If a person doesn't have conversations then he/she is missing out on the most crucial phase of human evolution. Have you ever noticed you don't really know what you believe until you say it aloud? That's always rung true for me. Having conversations allows us to progress from having truths revealed to us from the wiser to discovering truths by one's own activities.

Having a conversation does not imply having an answer. Sometimes the answer to your question is to let go of it for a while. Let the deeper realms of your subconscious mind do the mental math (that's why sleep is important, more on that later). Feelings and the tension built up in your mind needs to be released. The only other place it can go is your body. And that's no good at all.

I'm not a religious person, but I am extremely spiritual. But I even hate admitting that out loud just because of the connotation "spiritual" has. When I hear "spiritual" I just cringe and think of white fluffy shit and high-horse people judging my mistakes and odd beliefs. I think of Yoga too. But conversations are the closest thing I have to spirituality. I tend to not just think, but feel the vast array of emotions people in my life are going through. I feel connected and belong when I know someone admits they are not okay. Because the second you admit you are not doing well is when things pick-up again. It is one of life's most fruitful paradoxes, so I suggest you get used to it.
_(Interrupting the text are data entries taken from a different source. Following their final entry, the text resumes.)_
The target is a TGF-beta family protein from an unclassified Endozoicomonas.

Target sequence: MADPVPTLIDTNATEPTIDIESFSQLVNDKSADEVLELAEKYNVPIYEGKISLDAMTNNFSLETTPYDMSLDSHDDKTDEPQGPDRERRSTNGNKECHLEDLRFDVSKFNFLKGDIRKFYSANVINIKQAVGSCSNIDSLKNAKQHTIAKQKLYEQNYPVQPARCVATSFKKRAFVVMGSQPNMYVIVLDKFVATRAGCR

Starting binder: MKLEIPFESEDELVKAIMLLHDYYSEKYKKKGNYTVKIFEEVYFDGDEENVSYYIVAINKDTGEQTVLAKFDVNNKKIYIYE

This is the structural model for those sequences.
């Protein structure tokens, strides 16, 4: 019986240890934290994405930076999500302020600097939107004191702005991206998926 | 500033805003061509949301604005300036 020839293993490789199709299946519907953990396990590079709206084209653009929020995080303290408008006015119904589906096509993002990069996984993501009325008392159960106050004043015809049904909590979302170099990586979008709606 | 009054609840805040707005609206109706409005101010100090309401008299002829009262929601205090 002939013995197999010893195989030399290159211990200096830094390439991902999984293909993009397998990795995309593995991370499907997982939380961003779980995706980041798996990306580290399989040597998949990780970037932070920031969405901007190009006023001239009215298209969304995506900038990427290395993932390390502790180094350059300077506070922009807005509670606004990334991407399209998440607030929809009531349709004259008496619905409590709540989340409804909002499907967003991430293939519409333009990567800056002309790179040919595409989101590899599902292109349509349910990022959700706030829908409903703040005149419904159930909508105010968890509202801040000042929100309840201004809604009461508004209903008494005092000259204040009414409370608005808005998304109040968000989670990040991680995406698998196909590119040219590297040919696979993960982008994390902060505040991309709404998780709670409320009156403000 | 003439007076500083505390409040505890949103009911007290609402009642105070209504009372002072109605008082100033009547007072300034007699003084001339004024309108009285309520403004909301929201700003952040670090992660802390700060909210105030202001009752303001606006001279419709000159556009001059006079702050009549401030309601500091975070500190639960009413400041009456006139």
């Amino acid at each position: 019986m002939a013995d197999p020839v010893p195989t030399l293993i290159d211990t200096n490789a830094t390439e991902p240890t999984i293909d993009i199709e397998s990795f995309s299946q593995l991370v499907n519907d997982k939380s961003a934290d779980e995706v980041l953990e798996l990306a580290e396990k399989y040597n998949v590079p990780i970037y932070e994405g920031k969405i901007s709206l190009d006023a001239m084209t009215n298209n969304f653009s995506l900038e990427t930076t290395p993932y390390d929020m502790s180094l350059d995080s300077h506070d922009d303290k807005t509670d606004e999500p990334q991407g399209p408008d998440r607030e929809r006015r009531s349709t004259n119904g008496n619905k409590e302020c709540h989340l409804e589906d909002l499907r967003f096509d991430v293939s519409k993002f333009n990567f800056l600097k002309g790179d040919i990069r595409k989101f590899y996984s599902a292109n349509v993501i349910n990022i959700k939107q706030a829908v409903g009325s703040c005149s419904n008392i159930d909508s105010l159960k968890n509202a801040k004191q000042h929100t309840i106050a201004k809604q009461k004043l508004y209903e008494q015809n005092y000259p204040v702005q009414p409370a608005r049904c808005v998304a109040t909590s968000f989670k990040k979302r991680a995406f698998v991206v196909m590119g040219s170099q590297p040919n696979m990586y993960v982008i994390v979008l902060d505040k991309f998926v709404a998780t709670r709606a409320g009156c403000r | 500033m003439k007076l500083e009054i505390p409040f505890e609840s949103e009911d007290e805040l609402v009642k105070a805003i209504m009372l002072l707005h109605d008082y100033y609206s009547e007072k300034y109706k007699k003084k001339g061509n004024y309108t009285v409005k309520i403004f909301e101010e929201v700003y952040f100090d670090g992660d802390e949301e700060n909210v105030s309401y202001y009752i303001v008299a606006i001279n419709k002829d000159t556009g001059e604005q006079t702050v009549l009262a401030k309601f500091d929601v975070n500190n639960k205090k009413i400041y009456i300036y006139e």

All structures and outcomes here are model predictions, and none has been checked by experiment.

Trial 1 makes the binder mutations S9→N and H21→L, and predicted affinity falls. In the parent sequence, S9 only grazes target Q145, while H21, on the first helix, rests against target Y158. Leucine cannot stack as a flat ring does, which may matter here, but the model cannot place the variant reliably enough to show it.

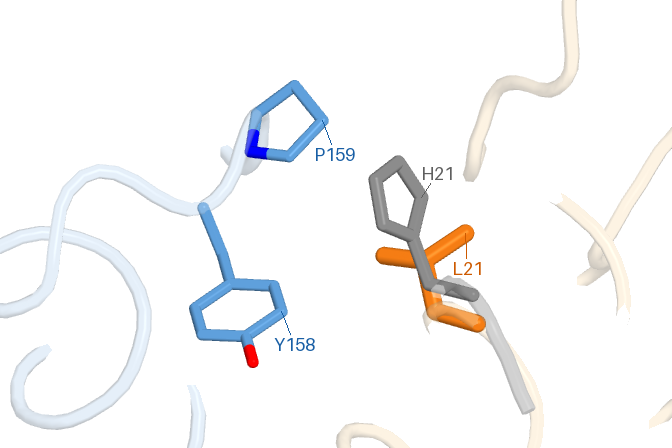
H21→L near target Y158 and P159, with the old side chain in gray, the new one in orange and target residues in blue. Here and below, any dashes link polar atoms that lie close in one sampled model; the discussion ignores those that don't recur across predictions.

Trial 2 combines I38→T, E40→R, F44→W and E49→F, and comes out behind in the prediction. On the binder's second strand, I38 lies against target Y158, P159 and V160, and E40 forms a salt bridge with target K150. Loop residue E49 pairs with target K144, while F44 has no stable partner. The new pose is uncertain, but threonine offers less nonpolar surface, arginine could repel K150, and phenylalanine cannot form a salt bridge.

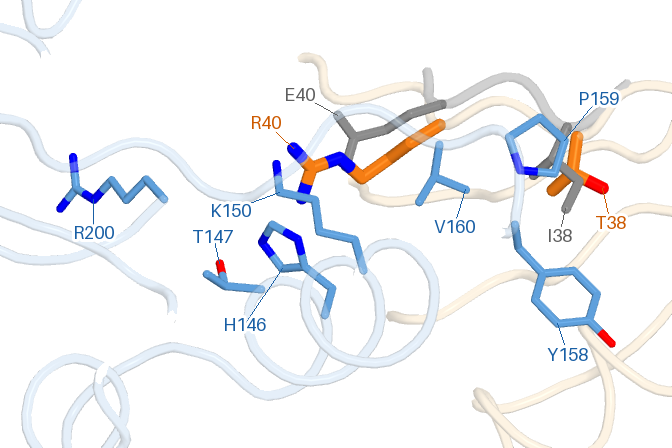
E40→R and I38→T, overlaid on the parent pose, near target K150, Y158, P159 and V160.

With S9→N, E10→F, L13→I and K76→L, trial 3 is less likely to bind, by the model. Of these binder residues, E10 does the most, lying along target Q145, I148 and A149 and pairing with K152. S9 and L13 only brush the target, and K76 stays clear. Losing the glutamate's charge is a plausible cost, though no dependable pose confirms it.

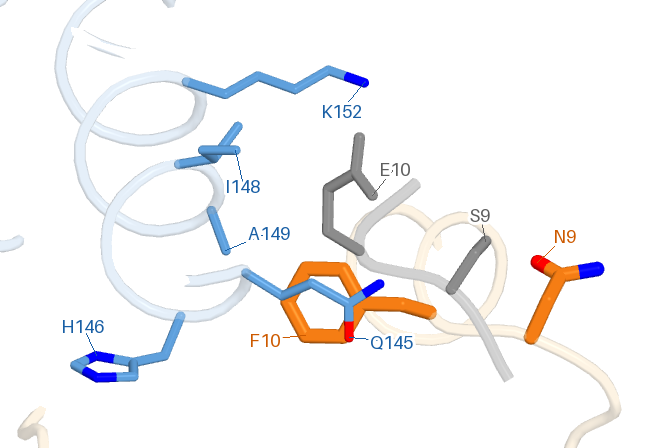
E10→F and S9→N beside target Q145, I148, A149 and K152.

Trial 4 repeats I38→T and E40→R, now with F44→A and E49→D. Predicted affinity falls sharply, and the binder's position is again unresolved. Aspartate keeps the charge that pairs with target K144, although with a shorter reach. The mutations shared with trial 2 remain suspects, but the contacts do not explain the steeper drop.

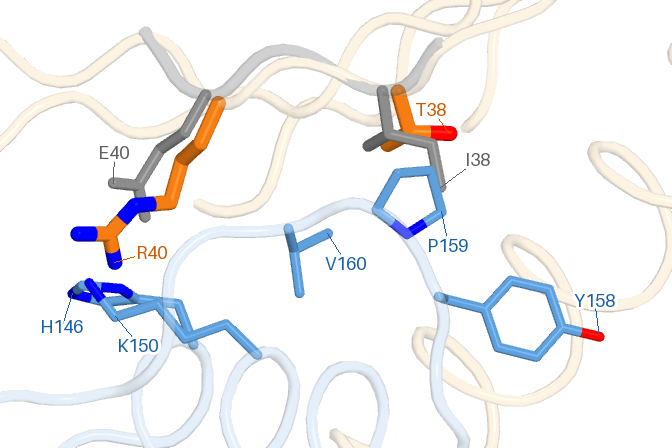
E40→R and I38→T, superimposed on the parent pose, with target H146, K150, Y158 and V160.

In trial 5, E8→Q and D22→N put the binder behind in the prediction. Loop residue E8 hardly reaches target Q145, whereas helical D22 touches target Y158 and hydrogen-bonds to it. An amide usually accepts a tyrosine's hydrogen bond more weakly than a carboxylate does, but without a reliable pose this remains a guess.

Every moment in life is a test, whether we choose to acknowledge it or not. A discussion will help bring you to a logical answer to a logical question. But that is not life. The nature of the beast is always changing (which incidentally leads me to believe life is female). Conversations are about dealing with the changes. The life worth living is always felt, not thought. And so how you make other people is purely a reflection of your own circumstance in life. People who think like shit, feel like shit, will usually displace that glorious state of mind onto others.

Want to be a hero and save the world? Have a conversation. But end it when it starts to get weird. Like if say, Lady Gaga somehow becomes the metaphor for the non-duality of sexual energy.

Friday, March 27, 2009

It's been a while, I have a thing with falling out with people and blogs. But last night I got drunk and had some funky epiphanies about my direction in life. Function, Fight, Finish. Those are the three things I came up with. I start so many things and never finish. That's not manly at all. Fuck gender-neutrality, I have to do something that is manly. And that is to be determined to finish, no matter what it takes.

I love my mom for never cracking. She's so strong, I give her a fuckload of nonsense, excuses, and bullfuckery and she still loves me. I wish I could see her cry, but I know that will never happen. I'm glad it doesn't, or I would shut-down too. She's my pillar. That's why I know women are stronger.

I am a boy of many words. Men don't talk much. They show, not tell. From here on out, I will only discuss what I have done, not what I will do. Once you speak about it, the anxiety that builds from your dreams filling up inside just spill out. They die. Don't speak.

Sorry if I left you behind, but I never forgot about you. That means anyone I've met. Sometimes I'm scared you don't remember me, that's why I try so hard to break into your world. I am not desperate, just very willing.